BLBG: Asia Stocks Rebound as Valuations Attract Investors
Asian stocks rebounded, with the regional benchmark rising from the lowest level in almost a month, led by advances in China, Taiwan and Australia. Treasuries gained and the Australian dollar strengthened.
The MSCI Asia Pacific Index rallied 1.2 percent to 113.25 at 4:03 p.m. in Tokyo, gaining for a second day. The Stoxx Europe 600 increased 0.6 percent to 238.07. Standard & Poor’s 500 Index futures rose 0.2 percent before market trading resumes in the U.S. following a holiday. Australia’s dollar advanced 0.8 percent after the central bank said consumer spending and business investment are set to expand. Yields on 10-year Treasuries fell 4 basis points to 2.94 percent.
The MSCI Asia index sank 3.4 percent last week. The decline was the most since the period ended May 21 and took the average price of its companies to 13.6 times estimated profit, the lowest level since December 2008. The Shanghai Composite Index gained 1.9 percent before the pricing of Agricultural Bank of China Ltd.’s share sale in what may be the world’s largest IPO.
“Valuations have become attractive and bargain hunting is pushing the market higher,” said Nader Naeimi, a Sydney-based strategist at AMP Capital Investors, which holds $90 billion. “I doubt this is durable. Until we get more clarity on whether we will get a double dip in the economy, markets are likely to remain volatile.”
About seven shares rose for every two that declined in the MSCI Asia index. Japan’s Nikkei 225 Stock Average gained 0.8 percent. Taiwan’s Taiex climbed 1.5 percent. Taiwan Semiconductor Manufacturing Co., the world’s largest contract chipmaker, advanced 2.6 percent.
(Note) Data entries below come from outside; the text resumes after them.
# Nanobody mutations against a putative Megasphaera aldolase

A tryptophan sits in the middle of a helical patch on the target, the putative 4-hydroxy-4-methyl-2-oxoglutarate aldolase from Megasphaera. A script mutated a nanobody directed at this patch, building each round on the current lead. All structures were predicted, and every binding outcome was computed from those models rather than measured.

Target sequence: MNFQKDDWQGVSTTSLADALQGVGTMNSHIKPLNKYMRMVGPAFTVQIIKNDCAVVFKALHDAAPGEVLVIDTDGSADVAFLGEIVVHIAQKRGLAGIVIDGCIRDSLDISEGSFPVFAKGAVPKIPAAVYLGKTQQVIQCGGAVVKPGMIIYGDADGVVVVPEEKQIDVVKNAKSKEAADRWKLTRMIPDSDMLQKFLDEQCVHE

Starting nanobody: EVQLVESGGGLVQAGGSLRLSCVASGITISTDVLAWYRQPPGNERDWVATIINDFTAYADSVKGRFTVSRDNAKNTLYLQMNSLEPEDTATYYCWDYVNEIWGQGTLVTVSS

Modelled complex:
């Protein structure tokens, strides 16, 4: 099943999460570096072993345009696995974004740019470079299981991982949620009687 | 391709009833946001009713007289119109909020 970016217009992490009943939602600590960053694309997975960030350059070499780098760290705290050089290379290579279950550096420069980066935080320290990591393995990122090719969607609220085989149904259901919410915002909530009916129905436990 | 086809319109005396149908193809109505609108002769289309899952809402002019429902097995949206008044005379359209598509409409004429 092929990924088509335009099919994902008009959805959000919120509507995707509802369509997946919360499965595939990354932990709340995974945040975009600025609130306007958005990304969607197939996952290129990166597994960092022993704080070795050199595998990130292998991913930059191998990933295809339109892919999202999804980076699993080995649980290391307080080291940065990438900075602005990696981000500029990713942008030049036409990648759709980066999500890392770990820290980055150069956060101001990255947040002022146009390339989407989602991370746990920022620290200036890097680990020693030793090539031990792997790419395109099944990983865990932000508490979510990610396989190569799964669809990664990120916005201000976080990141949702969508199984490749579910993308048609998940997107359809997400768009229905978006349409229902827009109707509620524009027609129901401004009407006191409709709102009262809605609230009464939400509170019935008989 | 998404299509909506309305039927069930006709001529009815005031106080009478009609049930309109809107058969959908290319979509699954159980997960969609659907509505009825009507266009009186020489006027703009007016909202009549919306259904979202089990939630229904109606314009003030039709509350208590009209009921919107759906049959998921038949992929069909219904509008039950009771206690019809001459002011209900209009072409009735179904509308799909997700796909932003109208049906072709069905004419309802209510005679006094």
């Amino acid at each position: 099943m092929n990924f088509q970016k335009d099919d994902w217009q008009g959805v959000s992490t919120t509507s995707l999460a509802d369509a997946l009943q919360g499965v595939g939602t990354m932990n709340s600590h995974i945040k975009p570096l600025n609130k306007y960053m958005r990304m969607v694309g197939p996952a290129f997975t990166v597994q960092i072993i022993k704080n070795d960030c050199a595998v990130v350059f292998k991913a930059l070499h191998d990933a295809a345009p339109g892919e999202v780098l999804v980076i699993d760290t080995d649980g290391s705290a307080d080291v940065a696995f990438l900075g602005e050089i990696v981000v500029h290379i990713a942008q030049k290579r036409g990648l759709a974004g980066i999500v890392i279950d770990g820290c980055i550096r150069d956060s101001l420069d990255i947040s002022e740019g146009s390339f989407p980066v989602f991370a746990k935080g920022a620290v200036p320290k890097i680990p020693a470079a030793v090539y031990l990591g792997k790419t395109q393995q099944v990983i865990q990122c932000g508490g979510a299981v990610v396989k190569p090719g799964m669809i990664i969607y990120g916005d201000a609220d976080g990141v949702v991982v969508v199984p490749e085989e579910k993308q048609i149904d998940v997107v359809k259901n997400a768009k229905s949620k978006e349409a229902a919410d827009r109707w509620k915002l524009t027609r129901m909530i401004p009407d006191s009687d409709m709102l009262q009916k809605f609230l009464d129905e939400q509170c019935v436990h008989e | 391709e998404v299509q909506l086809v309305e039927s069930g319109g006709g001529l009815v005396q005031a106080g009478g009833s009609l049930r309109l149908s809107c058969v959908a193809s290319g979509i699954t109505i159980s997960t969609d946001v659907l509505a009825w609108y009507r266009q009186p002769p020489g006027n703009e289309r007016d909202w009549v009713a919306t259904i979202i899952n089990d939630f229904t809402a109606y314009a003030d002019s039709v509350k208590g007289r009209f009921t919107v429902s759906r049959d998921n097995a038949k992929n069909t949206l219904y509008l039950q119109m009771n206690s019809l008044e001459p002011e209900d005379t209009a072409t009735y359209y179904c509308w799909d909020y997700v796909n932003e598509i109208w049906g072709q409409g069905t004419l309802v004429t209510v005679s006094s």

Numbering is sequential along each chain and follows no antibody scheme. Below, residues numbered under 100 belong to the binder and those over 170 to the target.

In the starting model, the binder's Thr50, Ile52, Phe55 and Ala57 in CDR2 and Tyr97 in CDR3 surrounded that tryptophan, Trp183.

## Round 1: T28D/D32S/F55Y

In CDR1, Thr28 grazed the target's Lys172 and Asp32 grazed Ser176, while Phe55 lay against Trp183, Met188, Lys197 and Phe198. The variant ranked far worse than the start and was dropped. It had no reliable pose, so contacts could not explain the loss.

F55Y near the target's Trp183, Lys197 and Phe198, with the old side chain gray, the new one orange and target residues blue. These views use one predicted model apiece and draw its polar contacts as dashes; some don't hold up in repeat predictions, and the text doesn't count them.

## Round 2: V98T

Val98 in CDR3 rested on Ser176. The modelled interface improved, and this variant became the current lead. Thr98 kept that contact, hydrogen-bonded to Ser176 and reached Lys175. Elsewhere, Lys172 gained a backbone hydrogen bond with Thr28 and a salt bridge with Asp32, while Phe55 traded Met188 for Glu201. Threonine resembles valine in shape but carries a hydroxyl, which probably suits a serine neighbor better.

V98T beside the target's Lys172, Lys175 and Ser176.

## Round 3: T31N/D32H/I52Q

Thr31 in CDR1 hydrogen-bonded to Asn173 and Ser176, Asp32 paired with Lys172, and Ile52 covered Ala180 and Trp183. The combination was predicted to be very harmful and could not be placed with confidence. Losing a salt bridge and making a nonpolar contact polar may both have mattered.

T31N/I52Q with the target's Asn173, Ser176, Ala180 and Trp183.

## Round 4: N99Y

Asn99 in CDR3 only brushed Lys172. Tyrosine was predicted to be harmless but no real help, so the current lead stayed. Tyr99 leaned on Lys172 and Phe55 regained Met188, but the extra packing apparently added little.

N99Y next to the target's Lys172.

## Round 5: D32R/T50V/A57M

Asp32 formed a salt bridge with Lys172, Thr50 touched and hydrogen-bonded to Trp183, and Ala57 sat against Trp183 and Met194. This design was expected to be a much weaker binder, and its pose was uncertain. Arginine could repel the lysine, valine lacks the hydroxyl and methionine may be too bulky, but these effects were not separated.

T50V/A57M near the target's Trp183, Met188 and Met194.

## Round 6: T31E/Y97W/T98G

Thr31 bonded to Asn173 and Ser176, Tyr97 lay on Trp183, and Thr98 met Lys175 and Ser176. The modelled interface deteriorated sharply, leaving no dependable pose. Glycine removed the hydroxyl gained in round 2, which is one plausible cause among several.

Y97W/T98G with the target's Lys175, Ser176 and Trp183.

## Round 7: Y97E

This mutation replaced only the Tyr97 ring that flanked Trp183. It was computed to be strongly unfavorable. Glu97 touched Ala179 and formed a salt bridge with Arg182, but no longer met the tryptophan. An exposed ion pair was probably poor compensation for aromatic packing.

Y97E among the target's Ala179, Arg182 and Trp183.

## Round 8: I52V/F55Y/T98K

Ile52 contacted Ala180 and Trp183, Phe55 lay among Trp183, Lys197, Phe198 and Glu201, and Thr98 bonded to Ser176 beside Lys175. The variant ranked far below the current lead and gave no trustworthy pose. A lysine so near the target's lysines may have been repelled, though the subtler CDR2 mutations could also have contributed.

HTC Corp., the maker of Google Inc.’s Nexus One cell phone, jumped 5 percent.
Share Sale
The Shanghai Composite Index rallied today from a 15-month low, while the Hang Seng China Enterprises Index of Chinese companies traded in Hong Kong gained 0.8 percent after completing its longest losing streak since 1996.
Agricultural Bank, China’s largest by number of customers, is selling as much as $20.1 billion of stock in Shanghai and Hong Kong. The underwriters may set a price for the shares today, two people with knowledge of the matter said.
Commonwealth Bank of Australia, the country’s largest bank by market value, increased 2.2 percent after the nation’s central bank left its benchmark interest rate unchanged for the second straight month, as expected by economists.
Mideast Markets
Kuwait shares gained 0.6 percent, snapping a four-day drop and leading Gulf markets higher. Construction company Mabanee Co. surged 7.1 percent, poised for the biggest increase in almost a year. HSBC Holdings Plc initiated coverage on the shares yesterday with an “overweight” recommendation. The Bloomberg GCC 200 Index of stocks in the Gulf region climbed 0.2 percent.
The Australian dollar rose against all 16 major counterparts after policy makers led by Governor Glenn Stevens kept the overnight cash rate target at 4.5 percent, the Reserve Bank of Australia said in a statement in Sydney today. Australia’s currency advanced 0.8 percent to 84.54 U.S. cents, having slumped 0.9 percent earlier.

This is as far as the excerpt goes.